>>>>>

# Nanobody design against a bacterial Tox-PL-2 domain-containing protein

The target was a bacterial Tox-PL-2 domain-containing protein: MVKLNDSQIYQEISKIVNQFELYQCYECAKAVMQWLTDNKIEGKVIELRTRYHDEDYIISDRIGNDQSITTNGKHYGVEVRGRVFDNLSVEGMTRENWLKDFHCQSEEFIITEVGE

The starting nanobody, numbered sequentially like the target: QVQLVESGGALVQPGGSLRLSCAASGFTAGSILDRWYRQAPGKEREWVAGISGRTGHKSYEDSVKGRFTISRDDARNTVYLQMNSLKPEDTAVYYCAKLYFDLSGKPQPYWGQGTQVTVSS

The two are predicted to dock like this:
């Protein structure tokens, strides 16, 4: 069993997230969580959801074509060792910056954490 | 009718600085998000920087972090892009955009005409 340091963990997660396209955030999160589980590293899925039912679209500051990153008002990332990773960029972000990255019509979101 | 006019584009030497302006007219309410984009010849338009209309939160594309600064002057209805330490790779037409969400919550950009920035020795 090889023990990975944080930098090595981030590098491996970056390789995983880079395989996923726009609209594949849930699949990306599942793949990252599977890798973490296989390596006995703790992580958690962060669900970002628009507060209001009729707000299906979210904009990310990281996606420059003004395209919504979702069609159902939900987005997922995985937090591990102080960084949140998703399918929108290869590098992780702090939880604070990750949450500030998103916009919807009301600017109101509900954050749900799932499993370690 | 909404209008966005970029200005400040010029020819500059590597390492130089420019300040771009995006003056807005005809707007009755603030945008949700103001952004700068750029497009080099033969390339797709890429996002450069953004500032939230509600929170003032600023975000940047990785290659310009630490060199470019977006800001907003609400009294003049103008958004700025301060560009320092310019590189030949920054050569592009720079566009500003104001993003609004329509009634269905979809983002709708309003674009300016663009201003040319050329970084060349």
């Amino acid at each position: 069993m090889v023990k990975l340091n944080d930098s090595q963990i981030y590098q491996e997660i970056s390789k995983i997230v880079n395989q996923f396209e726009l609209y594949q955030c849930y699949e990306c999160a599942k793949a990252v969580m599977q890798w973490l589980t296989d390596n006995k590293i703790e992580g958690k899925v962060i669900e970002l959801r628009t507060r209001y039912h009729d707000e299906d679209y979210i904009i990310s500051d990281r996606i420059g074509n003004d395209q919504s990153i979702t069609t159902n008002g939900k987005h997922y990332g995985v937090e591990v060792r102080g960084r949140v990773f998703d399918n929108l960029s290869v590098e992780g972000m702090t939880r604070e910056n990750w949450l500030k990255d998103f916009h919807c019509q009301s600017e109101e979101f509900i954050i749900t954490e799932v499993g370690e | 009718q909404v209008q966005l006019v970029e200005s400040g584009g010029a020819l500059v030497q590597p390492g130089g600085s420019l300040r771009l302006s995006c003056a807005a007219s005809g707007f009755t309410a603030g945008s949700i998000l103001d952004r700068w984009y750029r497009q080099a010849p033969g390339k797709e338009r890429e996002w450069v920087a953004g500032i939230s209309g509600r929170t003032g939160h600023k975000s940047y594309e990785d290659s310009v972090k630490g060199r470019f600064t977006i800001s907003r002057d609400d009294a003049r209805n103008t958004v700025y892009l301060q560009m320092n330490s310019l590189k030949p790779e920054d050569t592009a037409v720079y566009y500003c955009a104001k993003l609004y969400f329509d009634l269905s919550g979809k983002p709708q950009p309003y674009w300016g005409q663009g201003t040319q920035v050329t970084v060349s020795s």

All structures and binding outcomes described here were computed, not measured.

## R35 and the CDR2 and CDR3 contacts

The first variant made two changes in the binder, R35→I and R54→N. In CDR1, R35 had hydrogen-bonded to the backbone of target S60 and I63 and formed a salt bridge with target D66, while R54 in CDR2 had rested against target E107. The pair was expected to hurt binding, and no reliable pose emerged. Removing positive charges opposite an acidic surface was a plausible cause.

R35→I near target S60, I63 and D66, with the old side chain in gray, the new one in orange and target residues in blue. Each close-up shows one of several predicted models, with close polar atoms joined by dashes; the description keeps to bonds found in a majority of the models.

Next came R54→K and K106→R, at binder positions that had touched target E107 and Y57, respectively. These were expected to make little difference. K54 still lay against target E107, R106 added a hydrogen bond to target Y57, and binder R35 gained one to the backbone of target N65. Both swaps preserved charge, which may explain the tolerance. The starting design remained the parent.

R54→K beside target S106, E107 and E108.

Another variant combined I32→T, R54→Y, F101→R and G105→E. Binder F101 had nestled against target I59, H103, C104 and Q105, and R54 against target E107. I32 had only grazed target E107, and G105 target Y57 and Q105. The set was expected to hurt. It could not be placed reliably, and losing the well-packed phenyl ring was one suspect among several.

<<<<<

Each line of the data must be retyped exactly as written.

--- Task answer ---
# Nanobody design against a bacterial Tox-PL-2 domain-containing protein

The target was a bacterial Tox-PL-2 domain-containing protein: MVKLNDSQIYQEISKIVNQFELYQCYECAKAVMQWLTDNKIEGKVIELRTRYHDEDYIISDRIGNDQSITTNGKHYGVEVRGRVFDNLSVEGMTRENWLKDFHCQSEEFIITEVGE

The starting nanobody, numbered sequentially like the target: QVQLVESGGALVQPGGSLRLSCAASGFTAGSILDRWYRQAPGKEREWVAGISGRTGHKSYEDSVKGRFTISRDDARNTVYLQMNSLKPEDTAVYYCAKLYFDLSGKPQPYWGQGTQVTVSS

The two are predicted to dock like this:
């Protein structure tokens, strides 16, 4: 069993997230969580959801074509060792910056954490 | 009718600085998000920087972090892009955009005409 340091963990997660396209955030999160589980590293899925039912679209500051990153008002990332990773960029972000990255019509979101 | 006019584009030497302006007219309410984009010849338009209309939160594309600064002057209805330490790779037409969400919550950009920035020795 090889023990990975944080930098090595981030590098491996970056390789995983880079395989996923726009609209594949849930699949990306599942793949990252599977890798973490296989390596006995703790992580958690962060669900970002628009507060209001009729707000299906979210904009990310990281996606420059003004395209919504979702069609159902939900987005997922995985937090591990102080960084949140998703399918929108290869590098992780702090939880604070990750949450500030998103916009919807009301600017109101509900954050749900799932499993370690 | 909404209008966005970029200005400040010029020819500059590597390492130089420019300040771009995006003056807005005809707007009755603030945008949700103001952004700068750029497009080099033969390339797709890429996002450069953004500032939230509600929170003032600023975000940047990785290659310009630490060199470019977006800001907003609400009294003049103008958004700025301060560009320092310019590189030949920054050569592009720079566009500003104001993003609004329509009634269905979809983002709708309003674009300016663009201003040319050329970084060349």
């Amino acid at each position: 069993m090889v023990k990975l340091n944080d930098s090595q963990i981030y590098q491996e997660i970056s390789k995983i997230v880079n395989q996923f396209e726009l609209y594949q955030c849930y699949e990306c999160a599942k793949a990252v969580m599977q890798w973490l589980t296989d390596n006995k590293i703790e992580g958690k899925v962060i669900e970002l959801r628009t507060r209001y039912h009729d707000e299906d679209y979210i904009i990310s500051d990281r996606i420059g074509n003004d395209q919504s990153i979702t069609t159902n008002g939900k987005h997922y990332g995985v937090e591990v060792r102080g960084r949140v990773f998703d399918n929108l960029s290869v590098e992780g972000m702090t939880r604070e910056n990750w949450l500030k990255d998103f916009h919807c019509q009301s600017e109101e979101f509900i954050i749900t954490e799932v499993g370690e | 009718q909404v209008q966005l006019v970029e200005s400040g584009g010029a020819l500059v030497q590597p390492g130089g600085s420019l300040r771009l302006s995006c003056a807005a007219s005809g707007f009755t309410a603030g945008s949700i998000l103001d952004r700068w984009y750029r497009q080099a010849p033969g390339k797709e338009r890429e996002w450069v920087a953004g500032i939230s209309g509600r929170t003032g939160h600023k975000s940047y594309e990785d290659s310009v972090k630490g060199r470019f600064t977006i800001s907003r002057d609400d009294a003049r209805n103008t958004v700025y892009l301060q560009m320092n330490s310019l590189k030949p790779e920054d050569t592009a037409v720079y566009y500003c955009a104001k993003l609004y969400f329509d009634l269905s919550g979809k983002p709708q950009p309003y674009w300016g005409q663009g201003t040319q920035v050329t970084v060349s020795s």

All structures and binding outcomes described here were computed, not measured.

## R35 and the CDR2 and CDR3 contacts

The first variant made two changes in the binder, R35→I and R54→N. In CDR1, R35 had hydrogen-bonded to the backbone of target S60 and I63 and formed a salt bridge with target D66, while R54 in CDR2 had rested against target E107. The pair was expected to hurt binding, and no reliable pose emerged. Removing positive charges opposite an acidic surface was a plausible cause.

R35→I near target S60, I63 and D66, with the old side chain in gray, the new one in orange and target residues in blue. Each close-up shows one of several predicted models, with close polar atoms joined by dashes; the description keeps to bonds found in a majority of the models.

Next came R54→K and K106→R, at binder positions that had touched target E107 and Y57, respectively. These were expected to make little difference. K54 still lay against target E107, R106 added a hydrogen bond to target Y57, and binder R35 gained one to the backbone of target N65. Both swaps preserved charge, which may explain the tolerance. The starting design remained the parent.

R54→K beside target S106, E107 and E108.

Another variant combined I32→T, R54→Y, F101→R and G105→E. Binder F101 had nestled against target I59, H103, C104 and Q105, and R54 against target E107. I32 had only grazed target E107, and G105 target Y57 and Q105. The set was expected to hurt. It could not be placed reliably, and losing the well-packed phenyl ring was one suspect among several.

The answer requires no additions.